All records below must be reproduced exactly, although any pictures they contain are to be omitted.

══ RECORDS FOR PROCESSING

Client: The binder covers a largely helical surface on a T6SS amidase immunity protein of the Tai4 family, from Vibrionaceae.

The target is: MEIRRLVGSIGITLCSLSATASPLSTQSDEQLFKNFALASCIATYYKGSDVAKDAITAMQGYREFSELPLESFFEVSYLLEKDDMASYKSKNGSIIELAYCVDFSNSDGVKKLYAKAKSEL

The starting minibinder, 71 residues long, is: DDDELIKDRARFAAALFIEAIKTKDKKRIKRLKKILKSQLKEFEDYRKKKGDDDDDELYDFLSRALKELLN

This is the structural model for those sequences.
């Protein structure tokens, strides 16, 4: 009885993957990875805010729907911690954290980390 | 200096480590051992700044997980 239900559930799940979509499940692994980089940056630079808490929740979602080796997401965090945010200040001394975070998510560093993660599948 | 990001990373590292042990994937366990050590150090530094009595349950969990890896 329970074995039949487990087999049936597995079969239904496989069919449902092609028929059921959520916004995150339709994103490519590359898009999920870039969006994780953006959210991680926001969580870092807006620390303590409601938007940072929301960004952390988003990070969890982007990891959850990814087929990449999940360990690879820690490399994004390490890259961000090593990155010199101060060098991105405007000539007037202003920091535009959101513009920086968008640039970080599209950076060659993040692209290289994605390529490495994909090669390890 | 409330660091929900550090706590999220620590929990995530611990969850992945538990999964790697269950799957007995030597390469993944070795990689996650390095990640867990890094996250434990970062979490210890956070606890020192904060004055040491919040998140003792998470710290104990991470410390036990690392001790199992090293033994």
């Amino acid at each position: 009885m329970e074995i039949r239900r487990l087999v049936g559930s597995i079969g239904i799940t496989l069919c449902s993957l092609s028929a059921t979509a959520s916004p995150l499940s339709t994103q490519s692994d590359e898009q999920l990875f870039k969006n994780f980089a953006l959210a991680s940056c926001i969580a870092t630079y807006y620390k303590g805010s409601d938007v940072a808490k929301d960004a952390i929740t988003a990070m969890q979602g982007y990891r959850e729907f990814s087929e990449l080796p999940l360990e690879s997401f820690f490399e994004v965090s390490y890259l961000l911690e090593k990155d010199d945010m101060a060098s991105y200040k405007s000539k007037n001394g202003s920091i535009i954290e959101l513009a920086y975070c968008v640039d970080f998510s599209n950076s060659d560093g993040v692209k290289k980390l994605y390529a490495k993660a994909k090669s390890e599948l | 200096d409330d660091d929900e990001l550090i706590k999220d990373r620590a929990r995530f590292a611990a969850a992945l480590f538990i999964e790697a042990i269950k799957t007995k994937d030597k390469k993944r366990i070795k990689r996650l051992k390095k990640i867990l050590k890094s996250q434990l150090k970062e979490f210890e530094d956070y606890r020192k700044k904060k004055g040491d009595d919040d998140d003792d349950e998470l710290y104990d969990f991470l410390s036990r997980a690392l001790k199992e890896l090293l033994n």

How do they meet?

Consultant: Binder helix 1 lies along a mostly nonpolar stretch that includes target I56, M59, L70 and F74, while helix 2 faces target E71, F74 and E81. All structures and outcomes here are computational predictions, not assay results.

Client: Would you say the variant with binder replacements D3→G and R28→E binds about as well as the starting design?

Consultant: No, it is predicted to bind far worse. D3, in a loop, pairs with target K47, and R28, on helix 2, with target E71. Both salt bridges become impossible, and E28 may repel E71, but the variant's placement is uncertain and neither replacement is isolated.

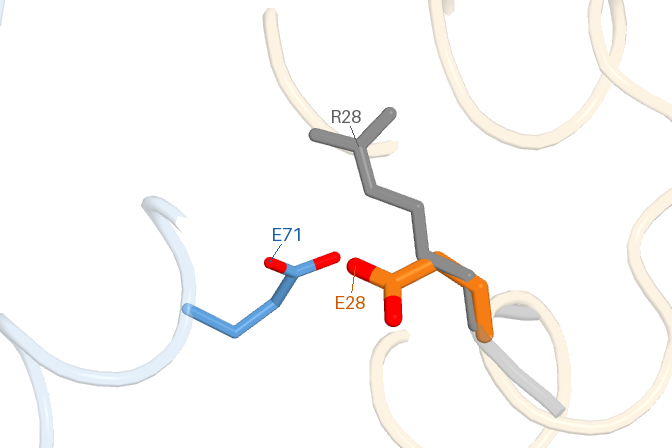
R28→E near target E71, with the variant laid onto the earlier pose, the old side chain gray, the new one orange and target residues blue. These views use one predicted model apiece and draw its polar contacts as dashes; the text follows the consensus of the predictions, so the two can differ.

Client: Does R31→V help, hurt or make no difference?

════

=== FINISHED TASK ===
Client: The binder covers a largely helical surface on a T6SS amidase immunity protein of the Tai4 family, from Vibrionaceae.

The target is: MEIRRLVGSIGITLCSLSATASPLSTQSDEQLFKNFALASCIATYYKGSDVAKDAITAMQGYREFSELPLESFFEVSYLLEKDDMASYKSKNGSIIELAYCVDFSNSDGVKKLYAKAKSEL

The starting minibinder, 71 residues long, is: DDDELIKDRARFAAALFIEAIKTKDKKRIKRLKKILKSQLKEFEDYRKKKGDDDDDELYDFLSRALKELLN

This is the structural model for those sequences.
């Protein structure tokens, strides 16, 4: 009885993957990875805010729907911690954290980390 | 200096480590051992700044997980 239900559930799940979509499940692994980089940056630079808490929740979602080796997401965090945010200040001394975070998510560093993660599948 | 990001990373590292042990994937366990050590150090530094009595349950969990890896 329970074995039949487990087999049936597995079969239904496989069919449902092609028929059921959520916004995150339709994103490519590359898009999920870039969006994780953006959210991680926001969580870092807006620390303590409601938007940072929301960004952390988003990070969890982007990891959850990814087929990449999940360990690879820690490399994004390490890259961000090593990155010199101060060098991105405007000539007037202003920091535009959101513009920086968008640039970080599209950076060659993040692209290289994605390529490495994909090669390890 | 409330660091929900550090706590999220620590929990995530611990969850992945538990999964790697269950799957007995030597390469993944070795990689996650390095990640867990890094996250434990970062979490210890956070606890020192904060004055040491919040998140003792998470710290104990991470410390036990690392001790199992090293033994």
């Amino acid at each position: 009885m329970e074995i039949r239900r487990l087999v049936g559930s597995i079969g239904i799940t496989l069919c449902s993957l092609s028929a059921t979509a959520s916004p995150l499940s339709t994103q490519s692994d590359e898009q999920l990875f870039k969006n994780f980089a953006l959210a991680s940056c926001i969580a870092t630079y807006y620390k303590g805010s409601d938007v940072a808490k929301d960004a952390i929740t988003a990070m969890q979602g982007y990891r959850e729907f990814s087929e990449l080796p999940l360990e690879s997401f820690f490399e994004v965090s390490y890259l961000l911690e090593k990155d010199d945010m101060a060098s991105y200040k405007s000539k007037n001394g202003s920091i535009i954290e959101l513009a920086y975070c968008v640039d970080f998510s599209n950076s060659d560093g993040v692209k290289k980390l994605y390529a490495k993660a994909k090669s390890e599948l | 200096d409330d660091d929900e990001l550090i706590k999220d990373r620590a929990r995530f590292a611990a969850a992945l480590f538990i999964e790697a042990i269950k799957t007995k994937d030597k390469k993944r366990i070795k990689r996650l051992k390095k990640i867990l050590k890094s996250q434990l150090k970062e979490f210890e530094d956070y606890r020192k700044k904060k004055g040491d009595d919040d998140d003792d349950e998470l710290y104990d969990f991470l410390s036990r997980a690392l001790k199992e890896l090293l033994n």

How do they meet?

Consultant: Binder helix 1 lies along a mostly nonpolar stretch that includes target I56, M59, L70 and F74, while helix 2 faces target E71, F74 and E81. All structures and outcomes here are computational predictions, not assay results.

Client: Would you say the variant with binder replacements D3→G and R28→E binds about as well as the starting design?

Consultant: No, it is predicted to bind far worse. D3, in a loop, pairs with target K47, and R28, on helix 2, with target E71. Both salt bridges become impossible, and E28 may repel E71, but the variant's placement is uncertain and neither replacement is isolated.

R28→E near target E71, with the variant laid onto the earlier pose, the old side chain gray, the new one orange and target residues blue. These views use one predicted model apiece and draw its polar contacts as dashes; the text follows the consensus of the predictions, so the two can differ.

Client: Does R31→V help, hurt or make no difference?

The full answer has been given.